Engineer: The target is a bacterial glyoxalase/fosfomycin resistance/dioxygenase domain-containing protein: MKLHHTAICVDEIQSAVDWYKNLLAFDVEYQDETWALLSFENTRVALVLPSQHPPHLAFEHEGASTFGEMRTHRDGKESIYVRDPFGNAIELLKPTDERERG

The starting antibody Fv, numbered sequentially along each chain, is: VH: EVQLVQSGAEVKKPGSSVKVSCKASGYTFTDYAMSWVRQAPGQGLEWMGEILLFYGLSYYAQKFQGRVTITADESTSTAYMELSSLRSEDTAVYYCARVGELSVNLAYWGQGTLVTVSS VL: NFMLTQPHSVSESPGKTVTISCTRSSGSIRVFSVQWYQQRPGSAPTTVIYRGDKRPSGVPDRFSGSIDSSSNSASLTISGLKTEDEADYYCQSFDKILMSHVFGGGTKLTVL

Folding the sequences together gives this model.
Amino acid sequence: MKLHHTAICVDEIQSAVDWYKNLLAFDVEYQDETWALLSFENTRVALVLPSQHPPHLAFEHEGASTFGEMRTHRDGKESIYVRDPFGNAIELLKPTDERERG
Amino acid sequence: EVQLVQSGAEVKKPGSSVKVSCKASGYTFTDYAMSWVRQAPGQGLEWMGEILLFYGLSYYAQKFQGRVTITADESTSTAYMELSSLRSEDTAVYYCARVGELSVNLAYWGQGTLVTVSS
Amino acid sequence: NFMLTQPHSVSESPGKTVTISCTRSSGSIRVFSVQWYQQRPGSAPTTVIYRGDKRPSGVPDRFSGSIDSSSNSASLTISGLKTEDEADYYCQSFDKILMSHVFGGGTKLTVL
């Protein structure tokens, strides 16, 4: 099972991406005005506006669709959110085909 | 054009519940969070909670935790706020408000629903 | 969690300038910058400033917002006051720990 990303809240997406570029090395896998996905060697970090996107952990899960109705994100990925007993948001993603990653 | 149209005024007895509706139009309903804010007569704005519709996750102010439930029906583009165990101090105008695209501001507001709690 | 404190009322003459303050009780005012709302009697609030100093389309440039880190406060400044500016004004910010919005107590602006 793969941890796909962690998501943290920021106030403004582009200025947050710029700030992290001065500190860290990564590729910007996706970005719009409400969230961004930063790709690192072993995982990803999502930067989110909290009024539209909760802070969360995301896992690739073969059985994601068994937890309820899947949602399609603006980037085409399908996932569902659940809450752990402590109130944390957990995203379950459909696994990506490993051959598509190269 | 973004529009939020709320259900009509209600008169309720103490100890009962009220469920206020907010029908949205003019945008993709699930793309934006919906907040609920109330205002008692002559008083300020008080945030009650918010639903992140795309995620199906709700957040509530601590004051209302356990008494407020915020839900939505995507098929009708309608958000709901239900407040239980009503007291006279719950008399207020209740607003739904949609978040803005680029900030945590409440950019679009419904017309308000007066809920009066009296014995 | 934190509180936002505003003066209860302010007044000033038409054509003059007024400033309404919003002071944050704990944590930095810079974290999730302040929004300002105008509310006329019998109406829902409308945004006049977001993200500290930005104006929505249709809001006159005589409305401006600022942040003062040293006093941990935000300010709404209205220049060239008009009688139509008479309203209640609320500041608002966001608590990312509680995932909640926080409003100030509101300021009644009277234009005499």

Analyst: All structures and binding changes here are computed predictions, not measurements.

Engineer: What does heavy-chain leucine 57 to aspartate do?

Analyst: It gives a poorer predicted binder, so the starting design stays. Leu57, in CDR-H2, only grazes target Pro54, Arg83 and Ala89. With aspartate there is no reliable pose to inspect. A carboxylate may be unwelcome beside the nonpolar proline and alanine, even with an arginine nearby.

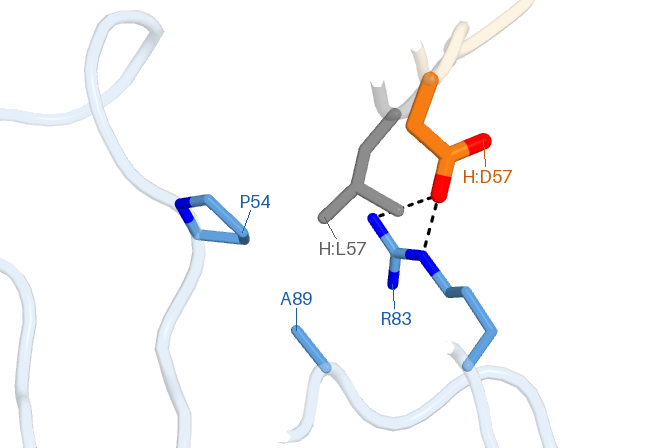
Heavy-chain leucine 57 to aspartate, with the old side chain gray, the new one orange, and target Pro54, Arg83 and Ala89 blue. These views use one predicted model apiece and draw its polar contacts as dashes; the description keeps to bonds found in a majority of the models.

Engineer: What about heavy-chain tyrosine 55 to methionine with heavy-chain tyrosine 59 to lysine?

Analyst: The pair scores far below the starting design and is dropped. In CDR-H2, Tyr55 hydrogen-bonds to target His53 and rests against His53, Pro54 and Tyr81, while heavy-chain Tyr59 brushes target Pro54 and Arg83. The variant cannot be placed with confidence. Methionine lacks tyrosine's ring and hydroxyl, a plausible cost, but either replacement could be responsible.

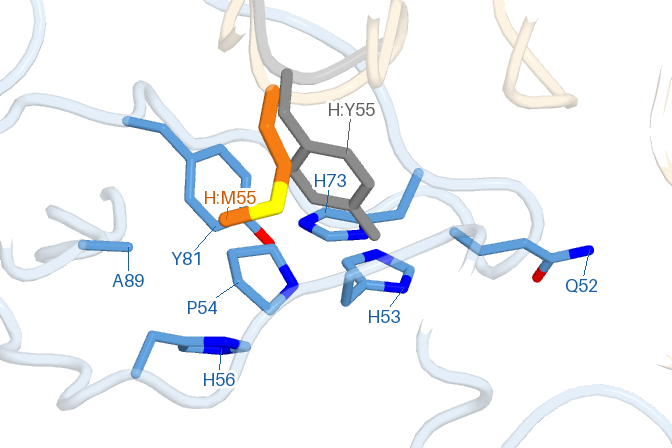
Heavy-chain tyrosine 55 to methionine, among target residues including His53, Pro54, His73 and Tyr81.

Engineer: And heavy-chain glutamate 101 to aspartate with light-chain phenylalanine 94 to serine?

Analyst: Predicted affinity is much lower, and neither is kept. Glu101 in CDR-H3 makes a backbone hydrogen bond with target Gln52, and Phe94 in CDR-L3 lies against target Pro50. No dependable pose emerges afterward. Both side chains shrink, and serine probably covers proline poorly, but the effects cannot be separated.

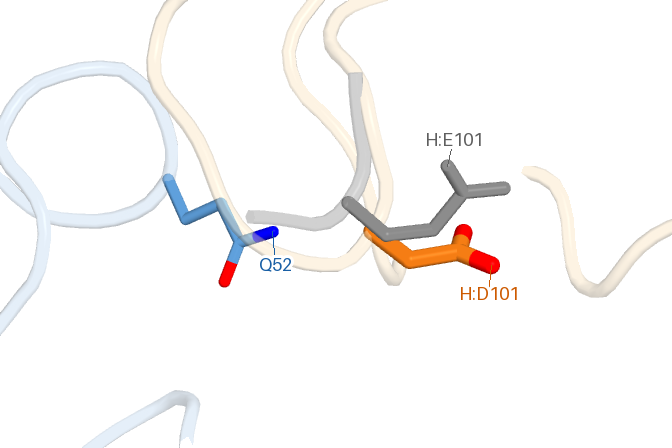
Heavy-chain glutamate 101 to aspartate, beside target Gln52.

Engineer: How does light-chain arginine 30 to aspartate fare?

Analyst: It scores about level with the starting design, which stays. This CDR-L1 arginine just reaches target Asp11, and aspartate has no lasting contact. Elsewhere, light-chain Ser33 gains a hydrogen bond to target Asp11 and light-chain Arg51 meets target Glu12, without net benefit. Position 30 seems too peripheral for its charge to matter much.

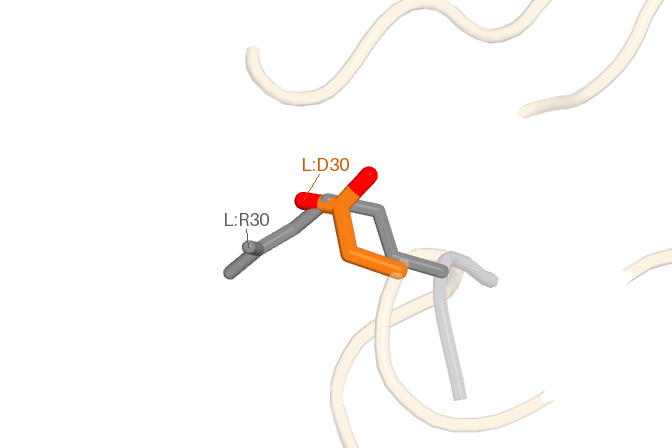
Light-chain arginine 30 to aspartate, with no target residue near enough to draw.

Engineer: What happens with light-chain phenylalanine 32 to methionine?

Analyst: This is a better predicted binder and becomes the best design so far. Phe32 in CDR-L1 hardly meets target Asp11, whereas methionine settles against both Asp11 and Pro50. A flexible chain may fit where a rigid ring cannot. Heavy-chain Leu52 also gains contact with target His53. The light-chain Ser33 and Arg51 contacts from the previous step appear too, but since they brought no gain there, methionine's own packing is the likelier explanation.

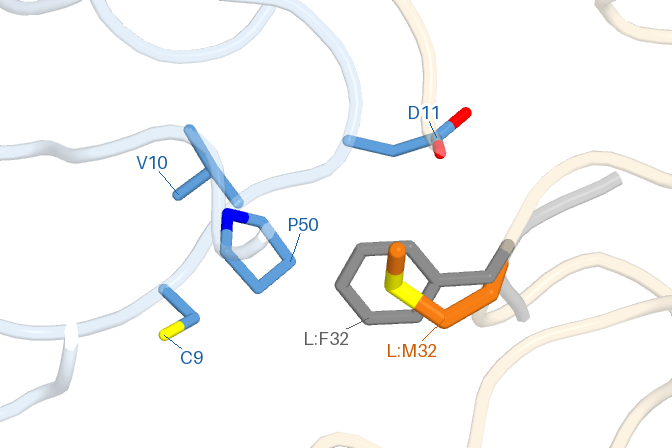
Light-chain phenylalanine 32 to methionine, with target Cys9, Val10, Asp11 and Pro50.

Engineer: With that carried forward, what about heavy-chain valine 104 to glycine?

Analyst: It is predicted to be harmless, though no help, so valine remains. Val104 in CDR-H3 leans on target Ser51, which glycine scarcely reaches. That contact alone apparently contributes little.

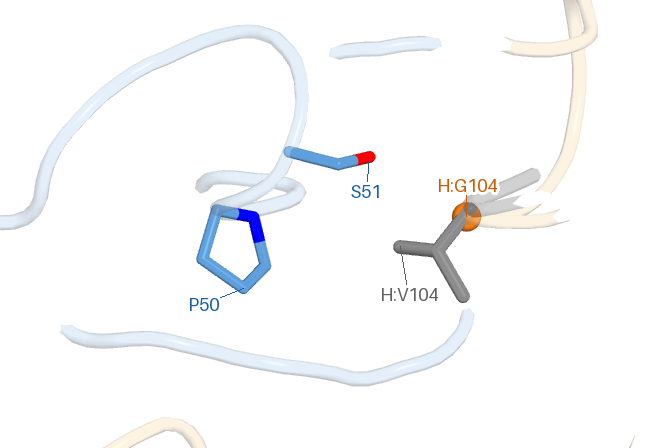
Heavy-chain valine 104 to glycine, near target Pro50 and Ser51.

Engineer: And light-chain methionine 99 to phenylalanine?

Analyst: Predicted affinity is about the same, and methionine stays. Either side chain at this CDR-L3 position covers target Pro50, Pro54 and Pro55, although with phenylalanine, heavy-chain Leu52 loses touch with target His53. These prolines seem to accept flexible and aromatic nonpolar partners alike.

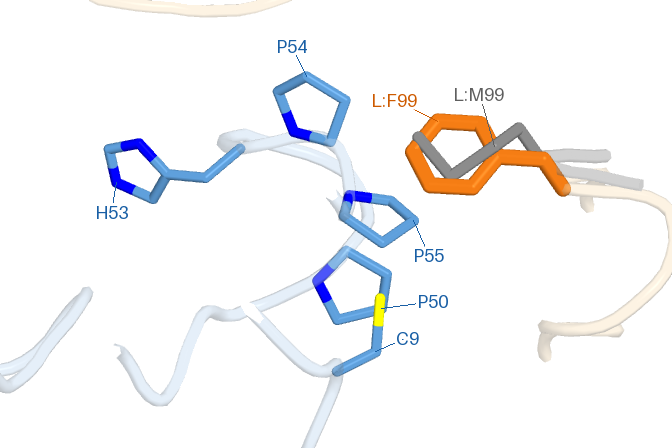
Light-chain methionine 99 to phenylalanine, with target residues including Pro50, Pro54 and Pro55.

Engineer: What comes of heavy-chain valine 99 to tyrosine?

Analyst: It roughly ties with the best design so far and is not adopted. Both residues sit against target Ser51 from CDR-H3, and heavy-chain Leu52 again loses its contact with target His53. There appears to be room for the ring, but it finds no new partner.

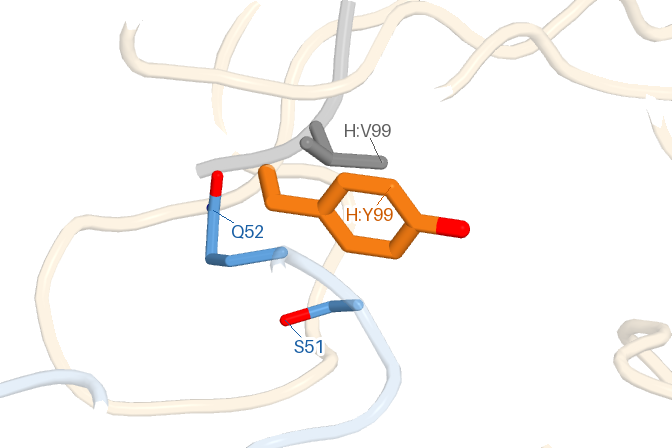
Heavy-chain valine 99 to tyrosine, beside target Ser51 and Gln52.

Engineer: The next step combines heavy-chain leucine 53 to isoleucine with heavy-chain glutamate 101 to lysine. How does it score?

# # # # #

■ Instructions for the task ■
Display each line of the data where "including" occurs.

■ Solution to this problem ■
Heavy-chain tyrosine 55 to methionine, among target residues including His53, Pro54, His73 and Tyr81.
Light-chain methionine 99 to phenylalanine, with target residues including Pro50, Pro54 and Pro55.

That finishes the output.